[Records drawn from a dataset]
####################
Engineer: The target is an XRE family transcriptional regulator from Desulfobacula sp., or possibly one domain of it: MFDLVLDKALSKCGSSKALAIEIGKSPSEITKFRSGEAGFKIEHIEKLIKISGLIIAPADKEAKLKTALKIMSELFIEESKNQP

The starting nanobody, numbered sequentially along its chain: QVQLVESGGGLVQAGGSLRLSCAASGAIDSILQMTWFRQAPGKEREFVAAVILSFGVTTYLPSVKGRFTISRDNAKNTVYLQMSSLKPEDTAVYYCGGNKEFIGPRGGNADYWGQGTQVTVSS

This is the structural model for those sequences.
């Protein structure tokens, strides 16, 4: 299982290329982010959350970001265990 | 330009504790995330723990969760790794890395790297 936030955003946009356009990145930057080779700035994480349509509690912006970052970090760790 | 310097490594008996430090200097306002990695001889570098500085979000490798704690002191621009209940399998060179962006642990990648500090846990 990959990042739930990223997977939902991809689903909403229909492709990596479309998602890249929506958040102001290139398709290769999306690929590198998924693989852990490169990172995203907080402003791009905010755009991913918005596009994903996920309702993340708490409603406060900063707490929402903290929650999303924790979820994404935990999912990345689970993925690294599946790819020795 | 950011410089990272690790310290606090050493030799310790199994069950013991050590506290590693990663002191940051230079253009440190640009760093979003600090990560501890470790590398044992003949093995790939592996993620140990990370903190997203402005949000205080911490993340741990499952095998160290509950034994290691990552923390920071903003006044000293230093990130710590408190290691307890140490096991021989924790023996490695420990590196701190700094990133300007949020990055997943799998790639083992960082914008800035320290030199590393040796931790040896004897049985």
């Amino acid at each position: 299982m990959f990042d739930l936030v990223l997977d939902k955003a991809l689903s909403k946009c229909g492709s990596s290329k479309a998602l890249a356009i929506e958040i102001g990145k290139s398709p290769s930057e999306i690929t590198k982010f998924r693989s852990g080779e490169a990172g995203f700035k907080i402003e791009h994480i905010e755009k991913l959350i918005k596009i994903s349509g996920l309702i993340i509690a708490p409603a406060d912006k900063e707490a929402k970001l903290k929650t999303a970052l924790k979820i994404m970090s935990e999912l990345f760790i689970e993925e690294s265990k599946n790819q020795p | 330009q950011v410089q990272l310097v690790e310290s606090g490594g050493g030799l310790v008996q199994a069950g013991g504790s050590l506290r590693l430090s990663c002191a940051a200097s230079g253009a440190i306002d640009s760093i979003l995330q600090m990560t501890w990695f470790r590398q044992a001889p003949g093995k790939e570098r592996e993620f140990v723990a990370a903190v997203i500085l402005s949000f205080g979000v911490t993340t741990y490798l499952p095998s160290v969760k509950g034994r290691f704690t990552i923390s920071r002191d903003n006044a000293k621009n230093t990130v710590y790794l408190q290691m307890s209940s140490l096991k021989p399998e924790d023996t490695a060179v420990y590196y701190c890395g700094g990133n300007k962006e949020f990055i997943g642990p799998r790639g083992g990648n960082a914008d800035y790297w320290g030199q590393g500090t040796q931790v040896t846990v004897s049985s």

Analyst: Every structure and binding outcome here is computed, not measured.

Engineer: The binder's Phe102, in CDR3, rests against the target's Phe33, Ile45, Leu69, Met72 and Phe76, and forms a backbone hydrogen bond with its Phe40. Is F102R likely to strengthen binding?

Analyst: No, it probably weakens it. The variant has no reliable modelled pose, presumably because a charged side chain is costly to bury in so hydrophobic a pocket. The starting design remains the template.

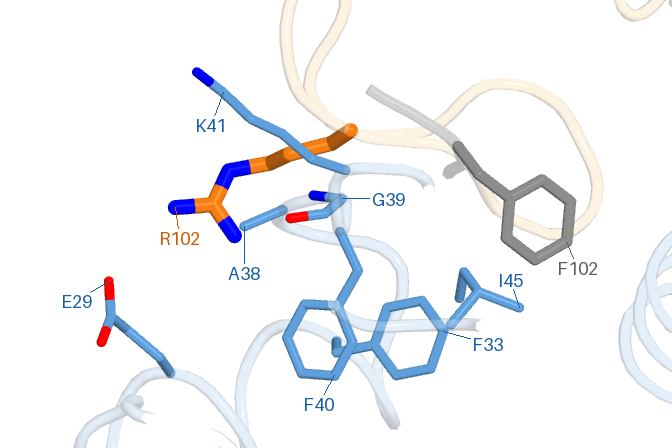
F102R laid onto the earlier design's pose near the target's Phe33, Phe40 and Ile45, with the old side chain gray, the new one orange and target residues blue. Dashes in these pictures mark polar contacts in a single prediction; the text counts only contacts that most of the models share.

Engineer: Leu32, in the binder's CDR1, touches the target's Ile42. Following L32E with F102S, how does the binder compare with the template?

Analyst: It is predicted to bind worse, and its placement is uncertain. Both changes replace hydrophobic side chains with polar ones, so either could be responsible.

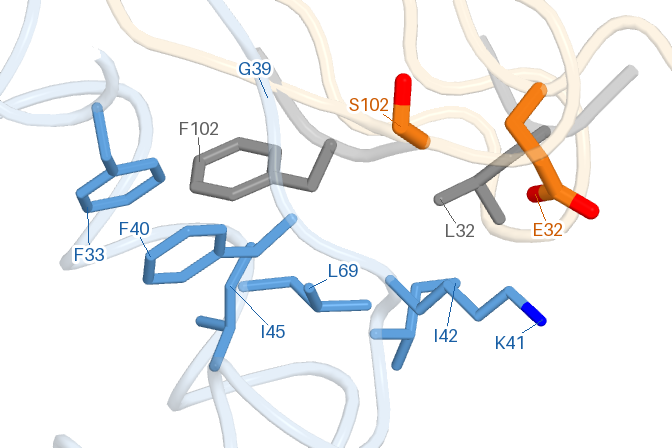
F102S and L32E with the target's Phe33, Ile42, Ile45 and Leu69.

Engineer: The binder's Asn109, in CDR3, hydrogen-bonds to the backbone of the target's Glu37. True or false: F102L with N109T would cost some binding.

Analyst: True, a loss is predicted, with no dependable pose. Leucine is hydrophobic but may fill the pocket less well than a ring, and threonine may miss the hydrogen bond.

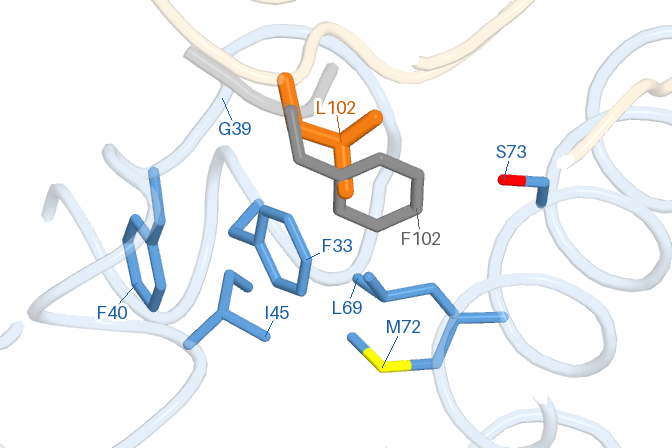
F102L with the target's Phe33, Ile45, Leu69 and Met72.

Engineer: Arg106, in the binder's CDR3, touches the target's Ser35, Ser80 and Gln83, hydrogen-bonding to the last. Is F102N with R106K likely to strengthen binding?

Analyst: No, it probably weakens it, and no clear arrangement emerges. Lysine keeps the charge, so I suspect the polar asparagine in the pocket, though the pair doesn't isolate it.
####################
• _What is expected_: Set down the lines above as they stand, starting with the first line and ending with the line that contains "This is the".

• _Response to the task_:
Engineer: The target is an XRE family transcriptional regulator from Desulfobacula sp., or possibly one domain of it: MFDLVLDKALSKCGSSKALAIEIGKSPSEITKFRSGEAGFKIEHIEKLIKISGLIIAPADKEAKLKTALKIMSELFIEESKNQP

The starting nanobody, numbered sequentially along its chain: QVQLVESGGGLVQAGGSLRLSCAASGAIDSILQMTWFRQAPGKEREFVAAVILSFGVTTYLPSVKGRFTISRDNAKNTVYLQMSSLKPEDTAVYYCGGNKEFIGPRGGNADYWGQGTQVTVSS

This is the structural model for those sequences.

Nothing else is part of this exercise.